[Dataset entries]
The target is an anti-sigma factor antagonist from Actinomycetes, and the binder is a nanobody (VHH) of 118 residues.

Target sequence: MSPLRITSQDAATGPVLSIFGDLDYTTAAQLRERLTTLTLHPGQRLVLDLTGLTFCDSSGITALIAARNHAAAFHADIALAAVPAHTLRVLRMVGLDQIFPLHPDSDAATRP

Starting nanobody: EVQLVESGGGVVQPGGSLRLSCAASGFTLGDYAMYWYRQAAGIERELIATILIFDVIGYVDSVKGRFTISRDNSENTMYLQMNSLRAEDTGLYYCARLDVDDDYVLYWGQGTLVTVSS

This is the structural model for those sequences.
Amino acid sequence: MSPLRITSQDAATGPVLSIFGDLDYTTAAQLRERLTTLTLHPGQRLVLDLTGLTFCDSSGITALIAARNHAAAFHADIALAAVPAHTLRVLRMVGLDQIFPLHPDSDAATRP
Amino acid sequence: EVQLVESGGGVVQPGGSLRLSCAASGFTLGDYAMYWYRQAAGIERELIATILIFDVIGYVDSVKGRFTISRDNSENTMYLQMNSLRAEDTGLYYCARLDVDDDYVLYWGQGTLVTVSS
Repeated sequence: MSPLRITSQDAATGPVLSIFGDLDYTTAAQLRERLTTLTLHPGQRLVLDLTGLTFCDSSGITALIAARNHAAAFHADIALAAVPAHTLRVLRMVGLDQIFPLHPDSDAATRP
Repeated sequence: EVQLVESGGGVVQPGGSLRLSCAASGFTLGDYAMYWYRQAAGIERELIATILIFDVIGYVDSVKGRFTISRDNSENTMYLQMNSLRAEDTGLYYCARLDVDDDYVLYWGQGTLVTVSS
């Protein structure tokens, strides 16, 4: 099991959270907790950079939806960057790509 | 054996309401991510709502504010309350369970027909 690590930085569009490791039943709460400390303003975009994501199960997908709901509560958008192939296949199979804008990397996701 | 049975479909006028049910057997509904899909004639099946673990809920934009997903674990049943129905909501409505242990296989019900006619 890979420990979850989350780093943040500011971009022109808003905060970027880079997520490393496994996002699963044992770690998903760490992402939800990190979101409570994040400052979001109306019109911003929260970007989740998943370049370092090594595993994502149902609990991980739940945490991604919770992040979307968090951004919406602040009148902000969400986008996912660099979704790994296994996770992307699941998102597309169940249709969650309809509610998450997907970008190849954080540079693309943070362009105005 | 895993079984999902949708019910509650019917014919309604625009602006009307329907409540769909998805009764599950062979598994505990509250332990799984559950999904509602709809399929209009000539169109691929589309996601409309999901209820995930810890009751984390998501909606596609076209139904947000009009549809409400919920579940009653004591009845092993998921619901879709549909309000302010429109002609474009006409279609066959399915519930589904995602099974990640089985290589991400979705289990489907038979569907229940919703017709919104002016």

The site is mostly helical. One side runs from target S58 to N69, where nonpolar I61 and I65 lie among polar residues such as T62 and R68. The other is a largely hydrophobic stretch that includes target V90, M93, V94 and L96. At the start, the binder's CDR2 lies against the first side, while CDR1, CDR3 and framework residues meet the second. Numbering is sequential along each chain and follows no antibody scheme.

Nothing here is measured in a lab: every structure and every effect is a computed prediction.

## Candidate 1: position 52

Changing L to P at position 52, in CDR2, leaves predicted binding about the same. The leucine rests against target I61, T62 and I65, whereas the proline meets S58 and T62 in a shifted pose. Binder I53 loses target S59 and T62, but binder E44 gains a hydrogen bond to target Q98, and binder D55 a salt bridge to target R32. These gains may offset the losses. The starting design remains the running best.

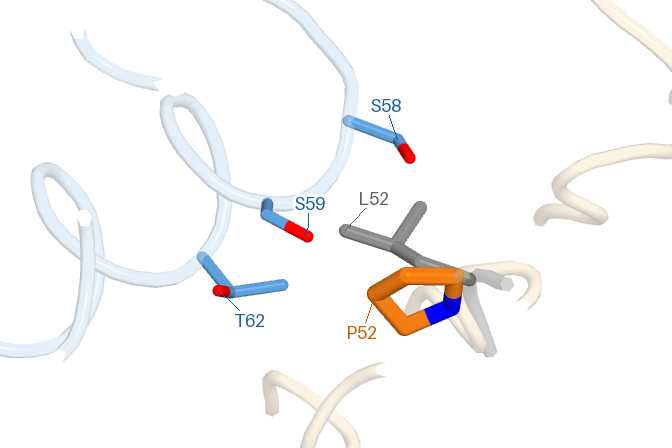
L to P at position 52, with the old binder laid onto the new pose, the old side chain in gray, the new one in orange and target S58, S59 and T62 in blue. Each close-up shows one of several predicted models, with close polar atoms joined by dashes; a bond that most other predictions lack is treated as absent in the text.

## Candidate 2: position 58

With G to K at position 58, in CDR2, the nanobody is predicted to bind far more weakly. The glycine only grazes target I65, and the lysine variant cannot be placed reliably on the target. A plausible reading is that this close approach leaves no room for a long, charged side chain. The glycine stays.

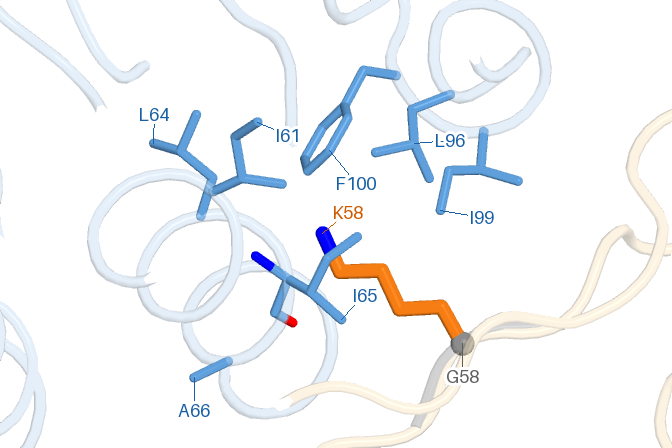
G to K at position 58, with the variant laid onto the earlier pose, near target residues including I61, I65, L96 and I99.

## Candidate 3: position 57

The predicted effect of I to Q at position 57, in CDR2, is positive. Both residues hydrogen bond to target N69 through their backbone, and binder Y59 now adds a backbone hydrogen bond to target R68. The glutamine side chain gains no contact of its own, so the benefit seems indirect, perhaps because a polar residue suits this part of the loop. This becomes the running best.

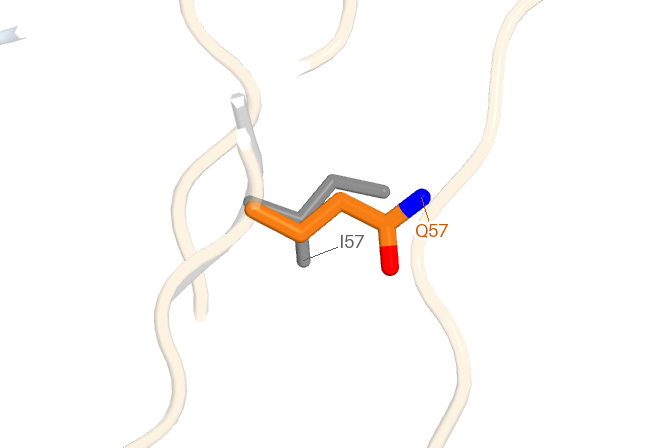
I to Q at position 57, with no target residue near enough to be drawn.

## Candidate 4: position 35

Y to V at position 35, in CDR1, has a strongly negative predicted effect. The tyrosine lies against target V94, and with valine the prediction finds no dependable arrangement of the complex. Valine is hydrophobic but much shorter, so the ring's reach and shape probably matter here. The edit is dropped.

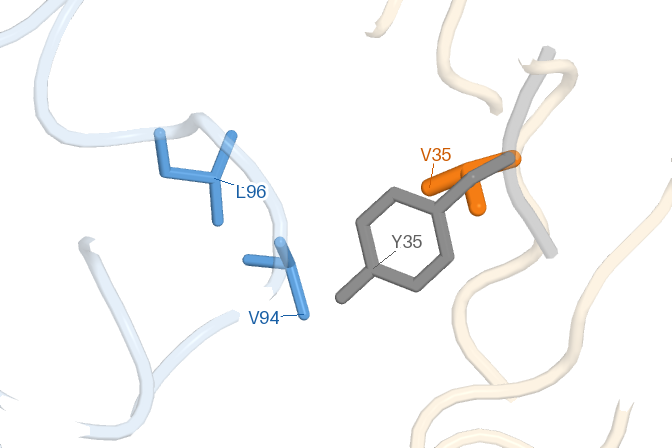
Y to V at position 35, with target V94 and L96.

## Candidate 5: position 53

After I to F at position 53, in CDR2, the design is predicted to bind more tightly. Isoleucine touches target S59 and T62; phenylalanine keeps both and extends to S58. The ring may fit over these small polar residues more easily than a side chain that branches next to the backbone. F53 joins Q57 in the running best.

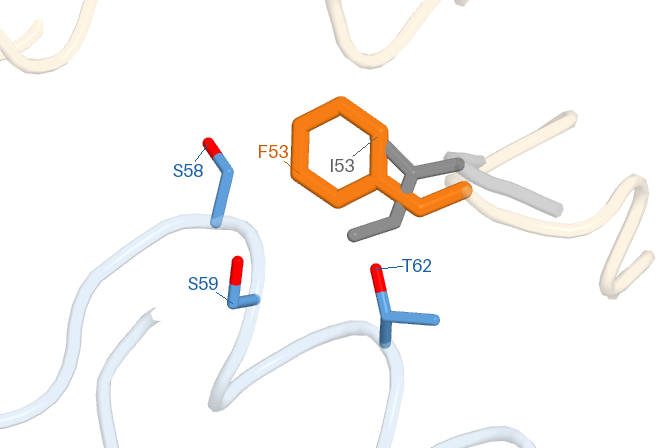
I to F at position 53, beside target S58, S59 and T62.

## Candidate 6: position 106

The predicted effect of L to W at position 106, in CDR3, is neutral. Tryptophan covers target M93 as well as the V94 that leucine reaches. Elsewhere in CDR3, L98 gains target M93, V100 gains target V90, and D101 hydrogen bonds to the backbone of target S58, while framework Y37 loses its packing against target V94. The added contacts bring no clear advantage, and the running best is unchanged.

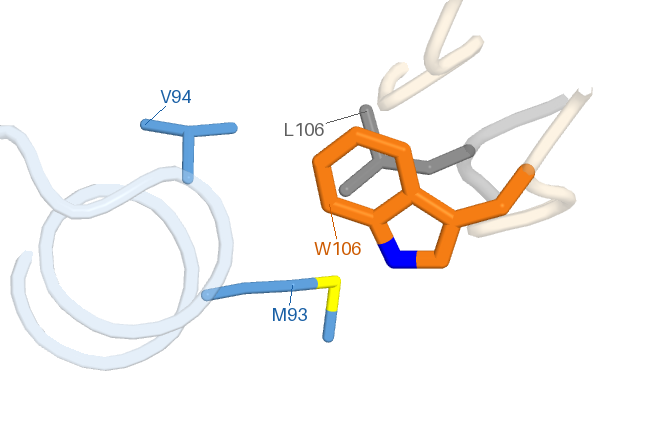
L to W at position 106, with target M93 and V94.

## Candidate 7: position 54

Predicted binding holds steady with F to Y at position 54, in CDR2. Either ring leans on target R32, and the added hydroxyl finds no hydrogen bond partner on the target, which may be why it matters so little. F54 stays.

*YOUR INSTRUCTIONS*. An exact transcription of the data above is needed, without the pictures.

*TASK OUTPUT*.
The target is an anti-sigma factor antagonist from Actinomycetes, and the binder is a nanobody (VHH) of 118 residues.

Target sequence: MSPLRITSQDAATGPVLSIFGDLDYTTAAQLRERLTTLTLHPGQRLVLDLTGLTFCDSSGITALIAARNHAAAFHADIALAAVPAHTLRVLRMVGLDQIFPLHPDSDAATRP

Starting nanobody: EVQLVESGGGVVQPGGSLRLSCAASGFTLGDYAMYWYRQAAGIERELIATILIFDVIGYVDSVKGRFTISRDNSENTMYLQMNSLRAEDTGLYYCARLDVDDDYVLYWGQGTLVTVSS

This is the structural model for those sequences.
Amino acid sequence: MSPLRITSQDAATGPVLSIFGDLDYTTAAQLRERLTTLTLHPGQRLVLDLTGLTFCDSSGITALIAARNHAAAFHADIALAAVPAHTLRVLRMVGLDQIFPLHPDSDAATRP
Amino acid sequence: EVQLVESGGGVVQPGGSLRLSCAASGFTLGDYAMYWYRQAAGIERELIATILIFDVIGYVDSVKGRFTISRDNSENTMYLQMNSLRAEDTGLYYCARLDVDDDYVLYWGQGTLVTVSS
Repeated sequence: MSPLRITSQDAATGPVLSIFGDLDYTTAAQLRERLTTLTLHPGQRLVLDLTGLTFCDSSGITALIAARNHAAAFHADIALAAVPAHTLRVLRMVGLDQIFPLHPDSDAATRP
Repeated sequence: EVQLVESGGGVVQPGGSLRLSCAASGFTLGDYAMYWYRQAAGIERELIATILIFDVIGYVDSVKGRFTISRDNSENTMYLQMNSLRAEDTGLYYCARLDVDDDYVLYWGQGTLVTVSS
């Protein structure tokens, strides 16, 4: 099991959270907790950079939806960057790509 | 054996309401991510709502504010309350369970027909 690590930085569009490791039943709460400390303003975009994501199960997908709901509560958008192939296949199979804008990397996701 | 049975479909006028049910057997509904899909004639099946673990809920934009997903674990049943129905909501409505242990296989019900006619 890979420990979850989350780093943040500011971009022109808003905060970027880079997520490393496994996002699963044992770690998903760490992402939800990190979101409570994040400052979001109306019109911003929260970007989740998943370049370092090594595993994502149902609990991980739940945490991604919770992040979307968090951004919406602040009148902000969400986008996912660099979704790994296994996770992307699941998102597309169940249709969650309809509610998450997907970008190849954080540079693309943070362009105005 | 895993079984999902949708019910509650019917014919309604625009602006009307329907409540769909998805009764599950062979598994505990509250332990799984559950999904509602709809399929209009000539169109691929589309996601409309999901209820995930810890009751984390998501909606596609076209139904947000009009549809409400919920579940009653004591009845092993998921619901879709549909309000302010429109002609474009006409279609066959399915519930589904995602099974990640089985290589991400979705289990489907038979569907229940919703017709919104002016």

The site is mostly helical. One side runs from target S58 to N69, where nonpolar I61 and I65 lie among polar residues such as T62 and R68. The other is a largely hydrophobic stretch that includes target V90, M93, V94 and L96. At the start, the binder's CDR2 lies against the first side, while CDR1, CDR3 and framework residues meet the second. Numbering is sequential along each chain and follows no antibody scheme.

Nothing here is measured in a lab: every structure and every effect is a computed prediction.

## Candidate 1: position 52

Changing L to P at position 52, in CDR2, leaves predicted binding about the same. The leucine rests against target I61, T62 and I65, whereas the proline meets S58 and T62 in a shifted pose. Binder I53 loses target S59 and T62, but binder E44 gains a hydrogen bond to target Q98, and binder D55 a salt bridge to target R32. These gains may offset the losses. The starting design remains the running best.

L to P at position 52, with the old binder laid onto the new pose, the old side chain in gray, the new one in orange and target S58, S59 and T62 in blue. Each close-up shows one of several predicted models, with close polar atoms joined by dashes; a bond that most other predictions lack is treated as absent in the text.

## Candidate 2: position 58

With G to K at position 58, in CDR2, the nanobody is predicted to bind far more weakly. The glycine only grazes target I65, and the lysine variant cannot be placed reliably on the target. A plausible reading is that this close approach leaves no room for a long, charged side chain. The glycine stays.

G to K at position 58, with the variant laid onto the earlier pose, near target residues including I61, I65, L96 and I99.

## Candidate 3: position 57

The predicted effect of I to Q at position 57, in CDR2, is positive. Both residues hydrogen bond to target N69 through their backbone, and binder Y59 now adds a backbone hydrogen bond to target R68. The glutamine side chain gains no contact of its own, so the benefit seems indirect, perhaps because a polar residue suits this part of the loop. This becomes the running best.

I to Q at position 57, with no target residue near enough to be drawn.

## Candidate 4: position 35

Y to V at position 35, in CDR1, has a strongly negative predicted effect. The tyrosine lies against target V94, and with valine the prediction finds no dependable arrangement of the complex. Valine is hydrophobic but much shorter, so the ring's reach and shape probably matter here. The edit is dropped.

Y to V at position 35, with target V94 and L96.

## Candidate 5: position 53

After I to F at position 53, in CDR2, the design is predicted to bind more tightly. Isoleucine touches target S59 and T62; phenylalanine keeps both and extends to S58. The ring may fit over these small polar residues more easily than a side chain that branches next to the backbone. F53 joins Q57 in the running best.

I to F at position 53, beside target S58, S59 and T62.

## Candidate 6: position 106

The predicted effect of L to W at position 106, in CDR3, is neutral. Tryptophan covers target M93 as well as the V94 that leucine reaches. Elsewhere in CDR3, L98 gains target M93, V100 gains target V90, and D101 hydrogen bonds to the backbone of target S58, while framework Y37 loses its packing against target V94. The added contacts bring no clear advantage, and the running best is unchanged.

L to W at position 106, with target M93 and V94.

## Candidate 7: position 54

Predicted binding holds steady with F to Y at position 54, in CDR2. Either ring leans on target R32, and the added hydroxyl finds no hydrogen bond partner on the target, which may be why it matters so little. F54 stays.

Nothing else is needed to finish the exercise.